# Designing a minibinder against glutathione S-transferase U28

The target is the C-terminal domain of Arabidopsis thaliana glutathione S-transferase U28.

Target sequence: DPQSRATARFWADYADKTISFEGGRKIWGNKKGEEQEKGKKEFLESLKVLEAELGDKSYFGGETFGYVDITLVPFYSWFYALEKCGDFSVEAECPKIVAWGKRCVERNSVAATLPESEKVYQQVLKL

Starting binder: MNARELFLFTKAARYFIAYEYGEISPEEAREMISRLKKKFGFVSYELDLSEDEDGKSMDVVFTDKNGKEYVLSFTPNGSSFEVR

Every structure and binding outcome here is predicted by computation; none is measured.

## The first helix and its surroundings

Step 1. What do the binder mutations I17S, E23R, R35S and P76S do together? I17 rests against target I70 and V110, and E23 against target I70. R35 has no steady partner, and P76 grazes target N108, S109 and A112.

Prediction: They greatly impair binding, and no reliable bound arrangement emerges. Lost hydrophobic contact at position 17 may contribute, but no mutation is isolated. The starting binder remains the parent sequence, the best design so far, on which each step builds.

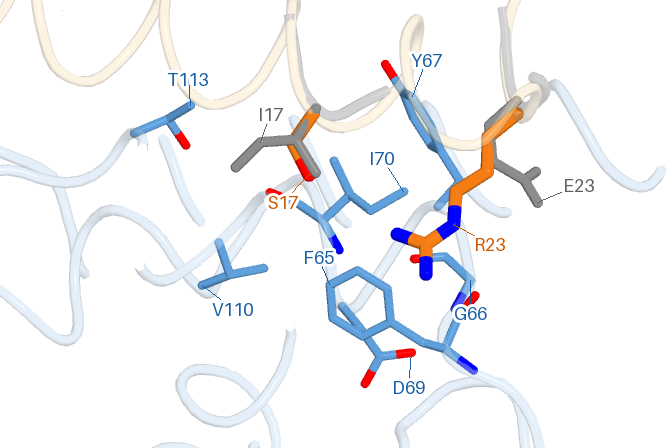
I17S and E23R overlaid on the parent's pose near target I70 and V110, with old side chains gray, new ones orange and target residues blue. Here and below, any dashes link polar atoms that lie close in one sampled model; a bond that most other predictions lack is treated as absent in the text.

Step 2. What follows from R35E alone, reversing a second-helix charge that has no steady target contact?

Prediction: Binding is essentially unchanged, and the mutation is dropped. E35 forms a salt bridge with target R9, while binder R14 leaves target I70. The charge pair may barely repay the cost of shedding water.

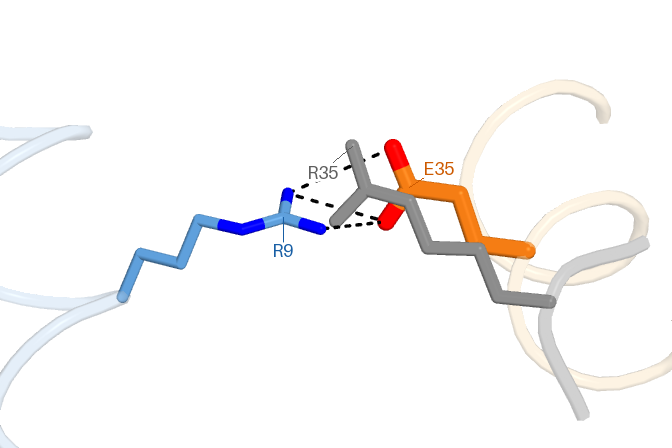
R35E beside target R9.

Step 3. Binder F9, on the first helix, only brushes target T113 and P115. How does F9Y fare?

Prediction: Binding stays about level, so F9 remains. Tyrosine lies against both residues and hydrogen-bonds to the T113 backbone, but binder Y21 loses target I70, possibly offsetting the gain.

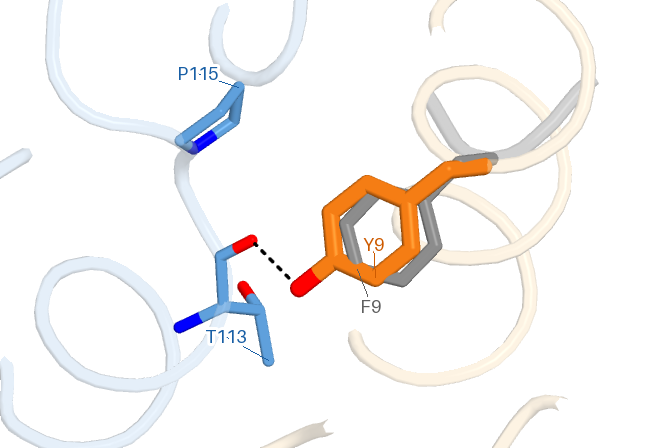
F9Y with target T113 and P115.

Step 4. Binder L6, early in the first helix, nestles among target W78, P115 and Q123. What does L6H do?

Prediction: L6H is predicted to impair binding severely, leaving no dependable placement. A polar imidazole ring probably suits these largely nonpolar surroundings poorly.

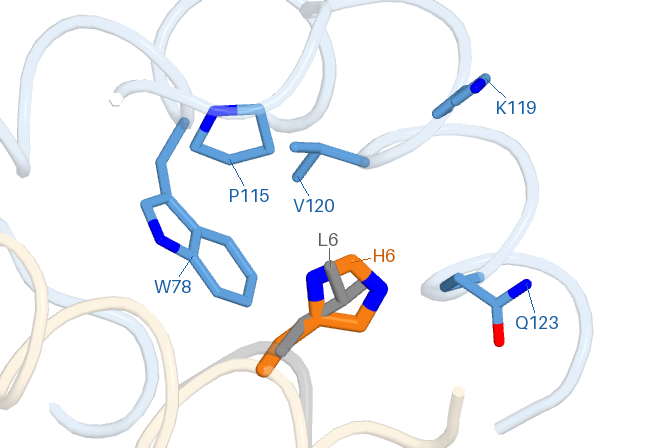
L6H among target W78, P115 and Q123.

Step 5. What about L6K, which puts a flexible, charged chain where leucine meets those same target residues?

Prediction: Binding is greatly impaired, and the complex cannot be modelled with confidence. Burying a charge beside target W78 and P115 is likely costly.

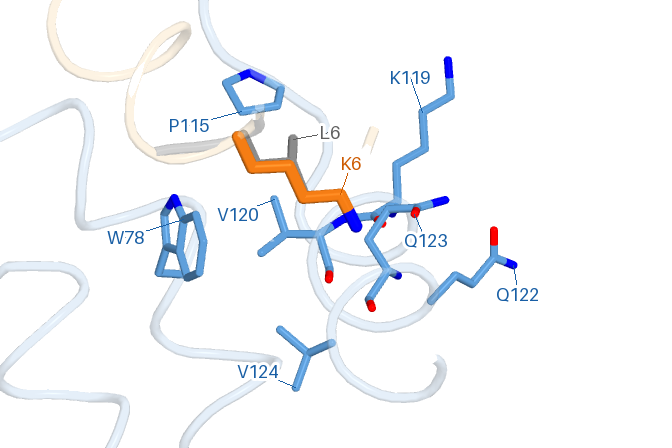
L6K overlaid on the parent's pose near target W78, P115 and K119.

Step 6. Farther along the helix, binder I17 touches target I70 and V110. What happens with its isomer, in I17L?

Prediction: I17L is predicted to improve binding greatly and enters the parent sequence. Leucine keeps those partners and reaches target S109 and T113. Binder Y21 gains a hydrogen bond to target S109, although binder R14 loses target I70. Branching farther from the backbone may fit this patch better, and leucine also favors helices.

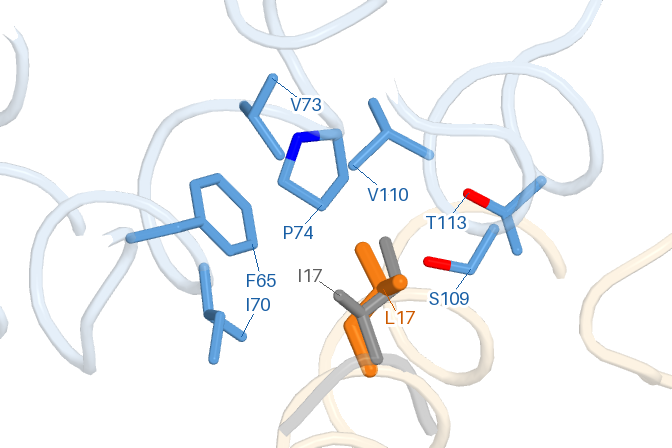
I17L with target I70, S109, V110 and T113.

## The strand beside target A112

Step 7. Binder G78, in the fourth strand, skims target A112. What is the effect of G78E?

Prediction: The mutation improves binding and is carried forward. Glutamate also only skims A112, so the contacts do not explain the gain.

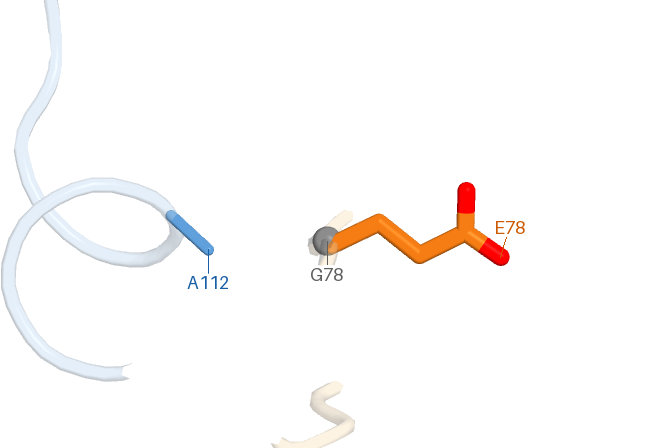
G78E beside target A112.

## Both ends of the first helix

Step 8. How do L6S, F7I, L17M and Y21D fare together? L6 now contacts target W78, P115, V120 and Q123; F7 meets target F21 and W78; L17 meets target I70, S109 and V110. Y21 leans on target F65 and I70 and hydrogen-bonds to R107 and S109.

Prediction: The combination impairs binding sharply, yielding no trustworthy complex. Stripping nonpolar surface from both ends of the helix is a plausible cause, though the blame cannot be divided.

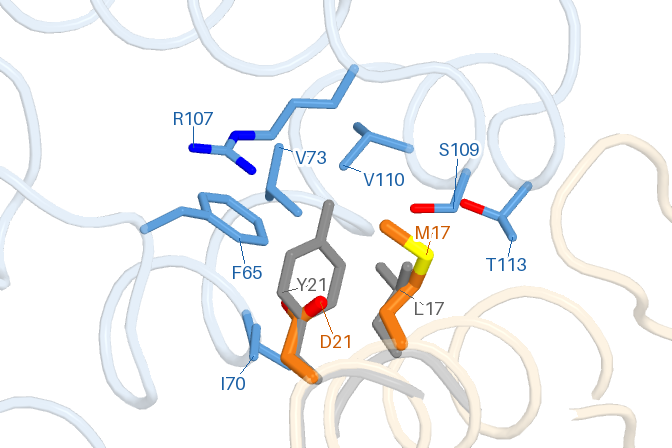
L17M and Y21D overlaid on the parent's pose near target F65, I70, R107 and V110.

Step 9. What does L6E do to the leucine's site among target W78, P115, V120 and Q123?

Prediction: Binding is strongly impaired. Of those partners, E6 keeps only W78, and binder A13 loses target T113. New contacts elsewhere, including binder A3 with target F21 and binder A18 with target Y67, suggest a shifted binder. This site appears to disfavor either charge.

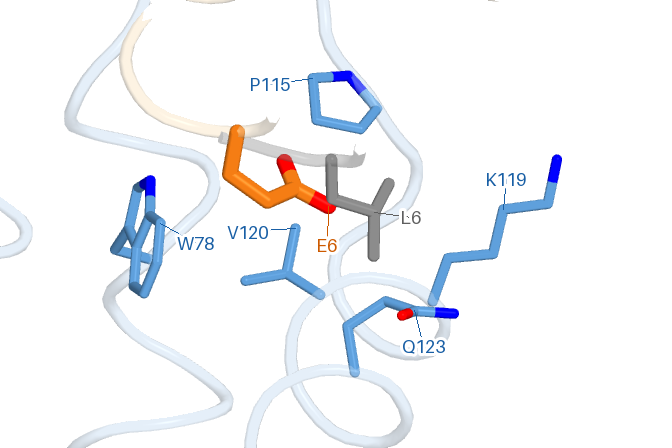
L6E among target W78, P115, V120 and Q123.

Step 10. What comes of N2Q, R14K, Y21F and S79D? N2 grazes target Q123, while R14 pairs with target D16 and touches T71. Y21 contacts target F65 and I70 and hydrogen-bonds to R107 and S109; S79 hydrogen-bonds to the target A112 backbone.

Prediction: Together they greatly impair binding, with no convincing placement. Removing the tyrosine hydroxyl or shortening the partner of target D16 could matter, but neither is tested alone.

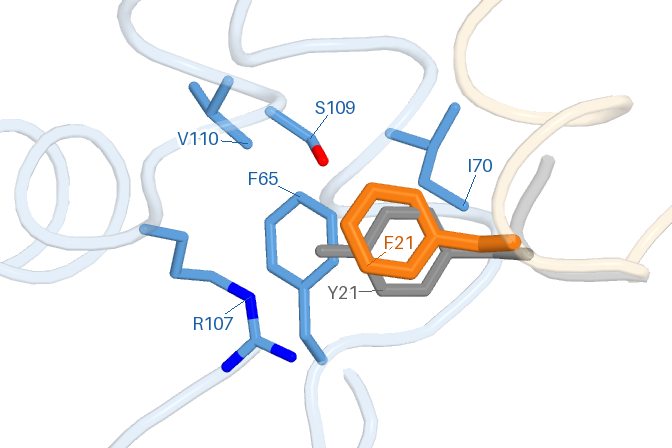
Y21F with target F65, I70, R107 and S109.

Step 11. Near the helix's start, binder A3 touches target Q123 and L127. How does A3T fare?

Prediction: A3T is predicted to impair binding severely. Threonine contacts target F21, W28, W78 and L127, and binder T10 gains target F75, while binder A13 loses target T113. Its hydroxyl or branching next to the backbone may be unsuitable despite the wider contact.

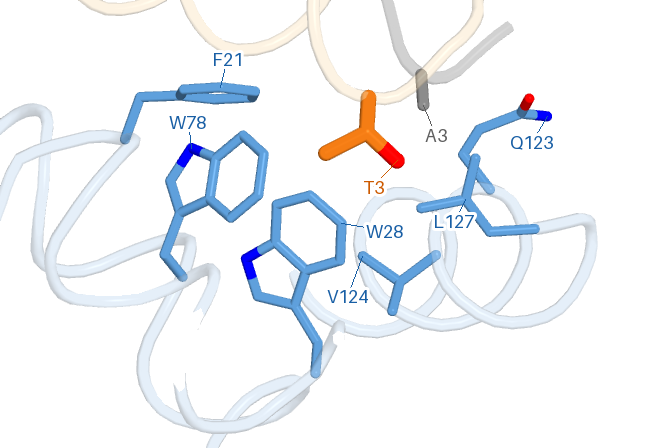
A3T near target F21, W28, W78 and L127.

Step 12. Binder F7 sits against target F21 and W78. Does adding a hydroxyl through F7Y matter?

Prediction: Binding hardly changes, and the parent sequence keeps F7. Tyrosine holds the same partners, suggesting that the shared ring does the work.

— Work item —
Take only the lines above from the one that has "Step 7. Binder" through the one that has "Step 11. Near" and reproduce them exactly, omitting any pictures.

— Result of the task —
Step 7. Binder G78, in the fourth strand, skims target A112. What is the effect of G78E?

Prediction: The mutation improves binding and is carried forward. Glutamate also only skims A112, so the contacts do not explain the gain.

G78E beside target A112.

## Both ends of the first helix

Step 8. How do L6S, F7I, L17M and Y21D fare together? L6 now contacts target W78, P115, V120 and Q123; F7 meets target F21 and W78; L17 meets target I70, S109 and V110. Y21 leans on target F65 and I70 and hydrogen-bonds to R107 and S109.

Prediction: The combination impairs binding sharply, yielding no trustworthy complex. Stripping nonpolar surface from both ends of the helix is a plausible cause, though the blame cannot be divided.

L17M and Y21D overlaid on the parent's pose near target F65, I70, R107 and V110.

Step 9. What does L6E do to the leucine's site among target W78, P115, V120 and Q123?

Prediction: Binding is strongly impaired. Of those partners, E6 keeps only W78, and binder A13 loses target T113. New contacts elsewhere, including binder A3 with target F21 and binder A18 with target Y67, suggest a shifted binder. This site appears to disfavor either charge.

L6E among target W78, P115, V120 and Q123.

Step 10. What comes of N2Q, R14K, Y21F and S79D? N2 grazes target Q123, while R14 pairs with target D16 and touches T71. Y21 contacts target F65 and I70 and hydrogen-bonds to R107 and S109; S79 hydrogen-bonds to the target A112 backbone.

Prediction: Together they greatly impair binding, with no convincing placement. Removing the tyrosine hydroxyl or shortening the partner of target D16 could matter, but neither is tested alone.

Y21F with target F65, I70, R107 and S109.

Step 11. Near the helix's start, binder A3 touches target Q123 and L127. How does A3T fare?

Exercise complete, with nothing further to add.